Henri glanced from Jean-Luc to Niko. “We? You two stick closer than Siamese twins. Why was I left out of the loop?”

“Would you have agreed to our plan? I had to protect Aly. I couldn’t take any chances with her life.” Niko’s mind raced to compute data: Aly was missing. She left behind her bag—a gift from her dad—and her sketch pad. Therefore she left the café against her will.

She’d been abducted. He guessed just like the earring and bangle left behind for clues, she left her bag and sketch pad for clues.

“Aly?” His superior leaned back in his chair and sighed. “Damn, your dick got the best of you again, didn’t it, boy?”

Niko wanted to choke the man. He had no clue about the essence of Aly’s goodness and strength. No idea how much he loved her.

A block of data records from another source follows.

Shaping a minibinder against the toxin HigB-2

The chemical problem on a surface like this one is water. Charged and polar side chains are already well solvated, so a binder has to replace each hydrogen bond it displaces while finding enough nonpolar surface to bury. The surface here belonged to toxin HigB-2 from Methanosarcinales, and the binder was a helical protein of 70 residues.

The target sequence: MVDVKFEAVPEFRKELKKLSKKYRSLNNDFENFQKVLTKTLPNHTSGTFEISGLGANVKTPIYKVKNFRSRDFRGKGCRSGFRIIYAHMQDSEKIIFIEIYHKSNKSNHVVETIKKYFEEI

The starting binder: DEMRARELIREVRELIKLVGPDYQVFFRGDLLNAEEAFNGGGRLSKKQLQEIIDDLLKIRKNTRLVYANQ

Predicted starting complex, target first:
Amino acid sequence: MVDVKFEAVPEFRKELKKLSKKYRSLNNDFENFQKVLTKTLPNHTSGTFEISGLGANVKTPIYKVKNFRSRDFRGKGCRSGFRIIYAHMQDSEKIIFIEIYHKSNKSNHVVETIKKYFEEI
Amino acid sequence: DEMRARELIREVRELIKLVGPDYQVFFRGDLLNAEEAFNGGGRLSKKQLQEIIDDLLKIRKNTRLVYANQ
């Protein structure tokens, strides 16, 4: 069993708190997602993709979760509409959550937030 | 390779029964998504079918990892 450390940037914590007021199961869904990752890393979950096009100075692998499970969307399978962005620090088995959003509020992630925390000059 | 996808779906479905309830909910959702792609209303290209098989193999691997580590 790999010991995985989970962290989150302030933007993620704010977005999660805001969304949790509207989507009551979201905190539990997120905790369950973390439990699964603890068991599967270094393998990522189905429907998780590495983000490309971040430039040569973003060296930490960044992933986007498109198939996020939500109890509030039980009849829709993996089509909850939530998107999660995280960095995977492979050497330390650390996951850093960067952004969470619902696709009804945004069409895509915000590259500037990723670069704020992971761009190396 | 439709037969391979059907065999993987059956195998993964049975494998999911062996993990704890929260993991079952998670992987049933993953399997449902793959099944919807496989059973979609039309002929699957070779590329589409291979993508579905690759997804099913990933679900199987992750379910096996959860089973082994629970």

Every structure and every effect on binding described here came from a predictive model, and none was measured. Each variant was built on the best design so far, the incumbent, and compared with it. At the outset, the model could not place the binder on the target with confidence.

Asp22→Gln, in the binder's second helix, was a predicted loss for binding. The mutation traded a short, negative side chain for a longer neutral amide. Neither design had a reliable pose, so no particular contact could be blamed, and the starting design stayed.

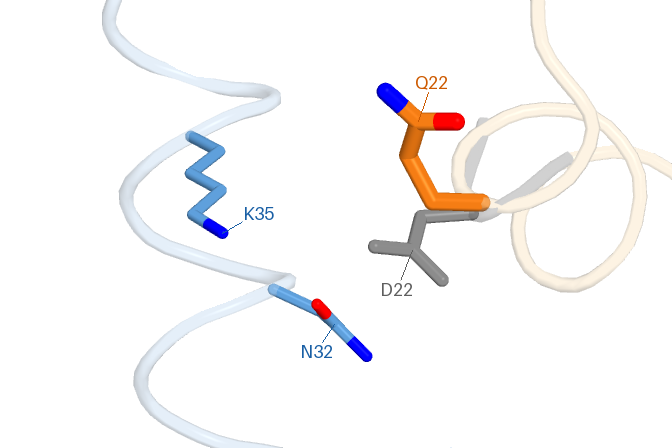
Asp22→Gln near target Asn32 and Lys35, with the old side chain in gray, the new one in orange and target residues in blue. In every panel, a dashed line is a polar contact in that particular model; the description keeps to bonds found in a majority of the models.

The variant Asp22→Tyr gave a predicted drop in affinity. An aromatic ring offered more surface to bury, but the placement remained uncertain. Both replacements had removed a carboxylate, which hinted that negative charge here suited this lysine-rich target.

“So just whom did the department pay to have cremated?” Their superior glowered first at Niko and then Jean-Luc.

Jean-Luc sat on the corner of Niko’s desk. “I found a homeless woman in the morgue. The city would have paid for her cremation anyway. We just gave her a name, an identity.”

“The city, yes, but we are budgeted by the country of France. Again, I’m asking why am I just now hearing about this?”

“Because you would have ranted just like you’re doing now. Because you would have considered our plan’s effects on you, not on her safety. Just like you’re doing now.” Niko stood. “A woman is missing, no doubt in The Red Hand’s captivity. You know their penchant for violence and yet you want to waste time complaining because you were excluded from something.” Niko turned to Jean-Luc. “How soon can we get this raid on the move?”

Henri stood and leaned on his cane, his eyes opened wide. “Raid? What raid?”